16/06/2026
One of the quickest ways to identify someone who can’t ride is to watch their groundwork.
If every problem is solved by disengaging the hindquarters, you’re not training a horse. You’re avoiding the problem.
Somewhere along the way a bunch of people who couldn’t get things done from the saddle decided they’d do everything from the ground instead. Now we’ve got an entire generation of horses that can yield their hindquarters, lick their lips, and walk circles around a person all day, but fall apart the second someone asks them to actually perform.
The hindquarters are the engine.Yet these people spend every day teaching horses how to disconnect the engine. Then they wonder why the horse won’t stay straight, won’t stay between the reins, won’t hold a circle, won’t stop correctly, won’t spin correctly, won’t leave on the right lead, and can’t stay connected to a steer.
Well no s**t.
Every time you tipped the horse’s nose, you taught him to throw his ass away from pressure instead of carrying himself through it.Now every turn becomes a turn on the forehand.

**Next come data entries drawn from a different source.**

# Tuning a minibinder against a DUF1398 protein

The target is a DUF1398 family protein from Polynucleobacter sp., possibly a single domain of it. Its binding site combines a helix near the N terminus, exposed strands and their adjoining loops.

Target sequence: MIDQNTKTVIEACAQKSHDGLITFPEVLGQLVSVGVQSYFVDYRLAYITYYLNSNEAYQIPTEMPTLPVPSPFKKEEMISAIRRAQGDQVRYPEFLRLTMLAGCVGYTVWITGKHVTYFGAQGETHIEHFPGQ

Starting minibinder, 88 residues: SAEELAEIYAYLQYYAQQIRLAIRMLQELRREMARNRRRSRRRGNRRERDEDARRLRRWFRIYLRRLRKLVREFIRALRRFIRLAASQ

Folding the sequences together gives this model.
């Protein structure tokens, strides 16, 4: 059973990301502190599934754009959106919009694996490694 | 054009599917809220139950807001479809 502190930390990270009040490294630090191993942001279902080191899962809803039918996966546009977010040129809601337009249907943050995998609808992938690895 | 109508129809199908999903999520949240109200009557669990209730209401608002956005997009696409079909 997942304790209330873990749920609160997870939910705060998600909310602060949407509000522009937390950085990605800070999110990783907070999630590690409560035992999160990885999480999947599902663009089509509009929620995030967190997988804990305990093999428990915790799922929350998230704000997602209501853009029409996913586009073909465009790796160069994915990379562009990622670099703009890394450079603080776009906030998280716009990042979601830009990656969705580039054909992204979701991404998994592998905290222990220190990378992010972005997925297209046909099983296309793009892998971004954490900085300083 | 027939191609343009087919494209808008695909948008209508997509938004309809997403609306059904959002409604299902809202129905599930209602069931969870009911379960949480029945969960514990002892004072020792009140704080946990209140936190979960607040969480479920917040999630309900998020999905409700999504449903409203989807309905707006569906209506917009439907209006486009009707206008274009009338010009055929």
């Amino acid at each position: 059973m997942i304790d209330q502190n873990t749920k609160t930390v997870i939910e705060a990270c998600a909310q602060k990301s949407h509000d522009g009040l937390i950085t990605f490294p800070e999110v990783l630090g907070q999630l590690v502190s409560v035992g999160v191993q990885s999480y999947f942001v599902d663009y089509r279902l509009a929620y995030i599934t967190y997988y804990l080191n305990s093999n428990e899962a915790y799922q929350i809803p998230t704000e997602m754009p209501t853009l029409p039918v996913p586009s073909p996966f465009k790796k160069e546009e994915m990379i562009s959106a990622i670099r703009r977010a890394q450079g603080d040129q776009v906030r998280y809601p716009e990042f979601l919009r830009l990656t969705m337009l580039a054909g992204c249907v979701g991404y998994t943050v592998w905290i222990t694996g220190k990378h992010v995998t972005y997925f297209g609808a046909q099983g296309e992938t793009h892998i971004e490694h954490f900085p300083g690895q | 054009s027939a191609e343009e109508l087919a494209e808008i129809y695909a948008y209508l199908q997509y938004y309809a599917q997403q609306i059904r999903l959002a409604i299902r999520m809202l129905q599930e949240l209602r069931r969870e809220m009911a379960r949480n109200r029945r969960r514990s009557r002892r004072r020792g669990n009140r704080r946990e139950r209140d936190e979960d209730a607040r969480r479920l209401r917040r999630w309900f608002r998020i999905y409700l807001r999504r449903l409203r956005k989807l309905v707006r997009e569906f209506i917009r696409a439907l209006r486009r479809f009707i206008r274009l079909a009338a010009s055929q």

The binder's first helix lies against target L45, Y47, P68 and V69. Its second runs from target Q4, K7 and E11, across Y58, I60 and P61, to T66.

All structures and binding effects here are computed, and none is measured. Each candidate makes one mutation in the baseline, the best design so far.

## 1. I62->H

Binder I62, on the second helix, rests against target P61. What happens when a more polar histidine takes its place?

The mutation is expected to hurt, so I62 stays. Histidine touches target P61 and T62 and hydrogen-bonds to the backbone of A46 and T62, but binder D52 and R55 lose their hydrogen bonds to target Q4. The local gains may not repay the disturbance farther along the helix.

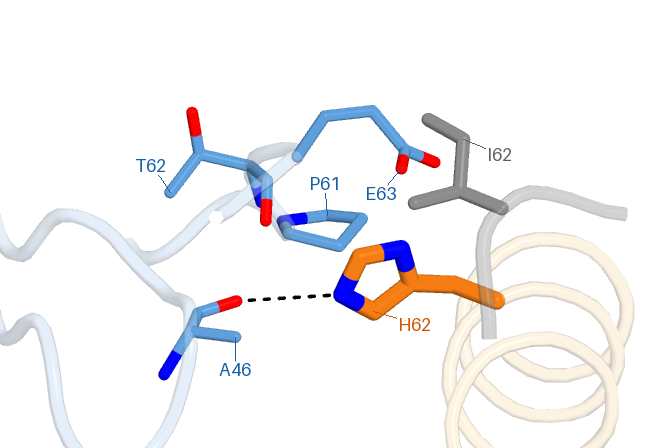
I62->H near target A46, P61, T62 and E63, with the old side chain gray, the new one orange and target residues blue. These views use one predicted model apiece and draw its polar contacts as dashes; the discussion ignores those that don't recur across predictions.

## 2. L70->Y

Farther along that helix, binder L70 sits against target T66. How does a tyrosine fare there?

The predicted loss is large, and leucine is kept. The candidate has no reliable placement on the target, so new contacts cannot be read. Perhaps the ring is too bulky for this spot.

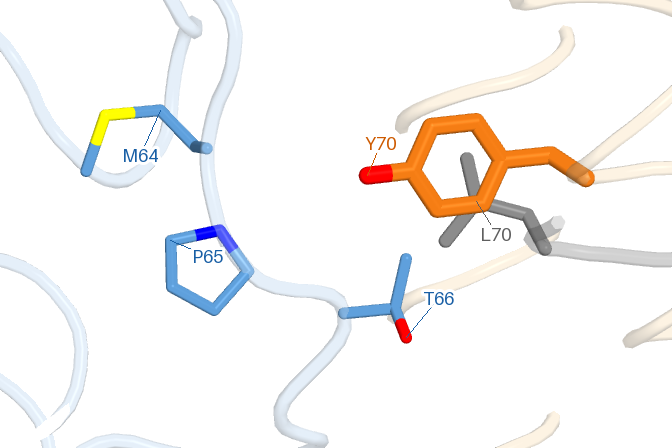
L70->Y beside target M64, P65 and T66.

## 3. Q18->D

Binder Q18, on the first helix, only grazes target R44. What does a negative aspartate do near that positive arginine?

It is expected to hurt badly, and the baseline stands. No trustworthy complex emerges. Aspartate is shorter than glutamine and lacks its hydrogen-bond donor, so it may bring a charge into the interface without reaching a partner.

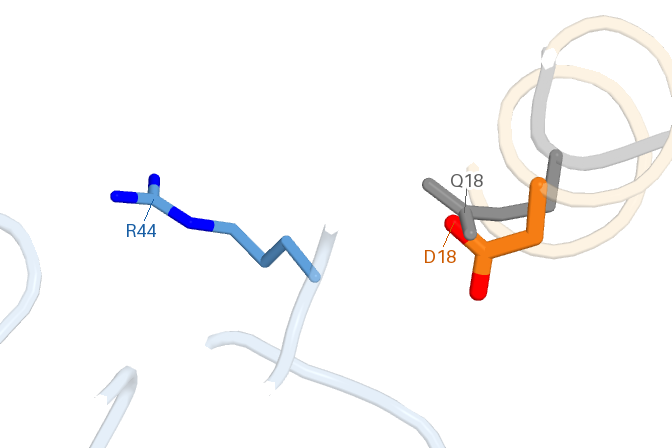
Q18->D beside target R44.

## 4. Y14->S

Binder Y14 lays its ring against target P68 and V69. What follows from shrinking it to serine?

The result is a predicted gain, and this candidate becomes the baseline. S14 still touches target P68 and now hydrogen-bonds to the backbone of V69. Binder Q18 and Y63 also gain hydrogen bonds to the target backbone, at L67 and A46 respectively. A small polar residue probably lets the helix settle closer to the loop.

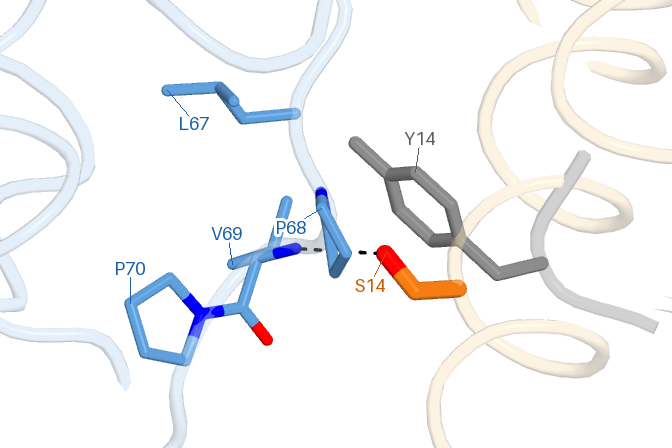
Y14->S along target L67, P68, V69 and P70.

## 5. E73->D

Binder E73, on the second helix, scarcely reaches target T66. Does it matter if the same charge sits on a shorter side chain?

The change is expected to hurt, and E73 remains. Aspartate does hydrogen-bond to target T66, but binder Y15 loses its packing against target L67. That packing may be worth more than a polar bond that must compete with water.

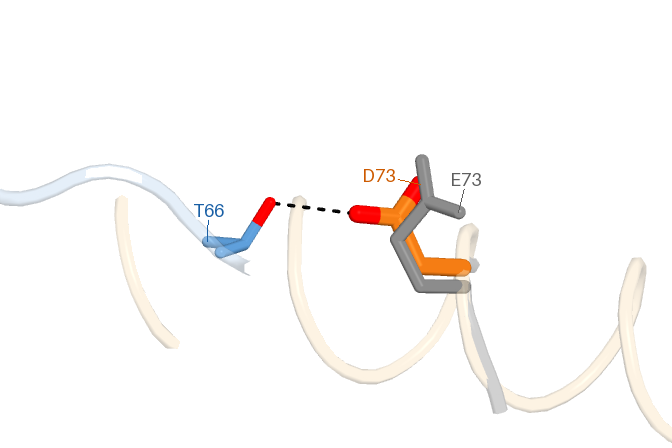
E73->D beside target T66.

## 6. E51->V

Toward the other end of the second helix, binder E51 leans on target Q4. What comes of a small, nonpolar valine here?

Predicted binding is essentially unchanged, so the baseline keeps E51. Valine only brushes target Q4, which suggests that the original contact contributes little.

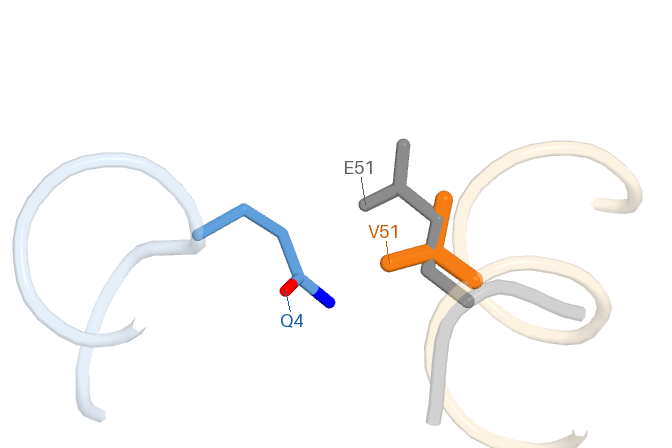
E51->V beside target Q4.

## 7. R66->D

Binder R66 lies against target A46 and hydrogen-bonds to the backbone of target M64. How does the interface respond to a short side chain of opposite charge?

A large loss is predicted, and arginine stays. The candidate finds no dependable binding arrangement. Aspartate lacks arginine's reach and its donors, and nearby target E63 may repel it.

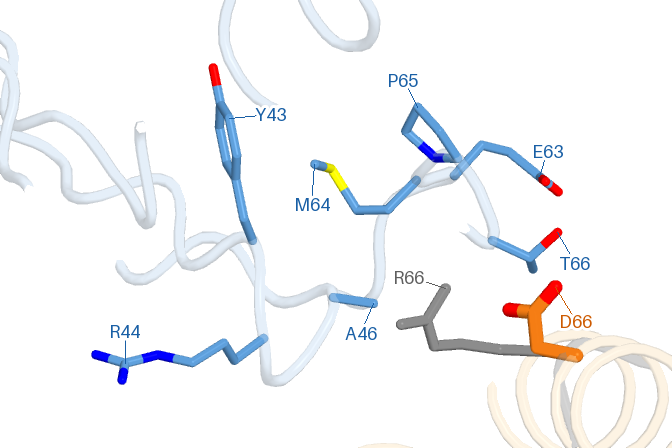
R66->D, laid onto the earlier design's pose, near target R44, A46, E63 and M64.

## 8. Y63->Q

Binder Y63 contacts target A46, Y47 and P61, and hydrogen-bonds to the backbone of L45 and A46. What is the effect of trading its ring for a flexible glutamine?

Every correction creates more disconnect. And years later you’re trying to fix a problem you created in the first week.
The natural horsemanship crowd loves talking about softness, but most of them have never had to run one into a stop, turn one at speed, rope off one, or show one with money on the line. Because if they did, they’d realize performance comes from engagement, not disengagement. Disengagement is a tool. It’s not a philosophy. And if your horse spends more time yielding its hindquarters than driving off them, don’t be surprised when the horse is just as ineffective at its job as the person training it!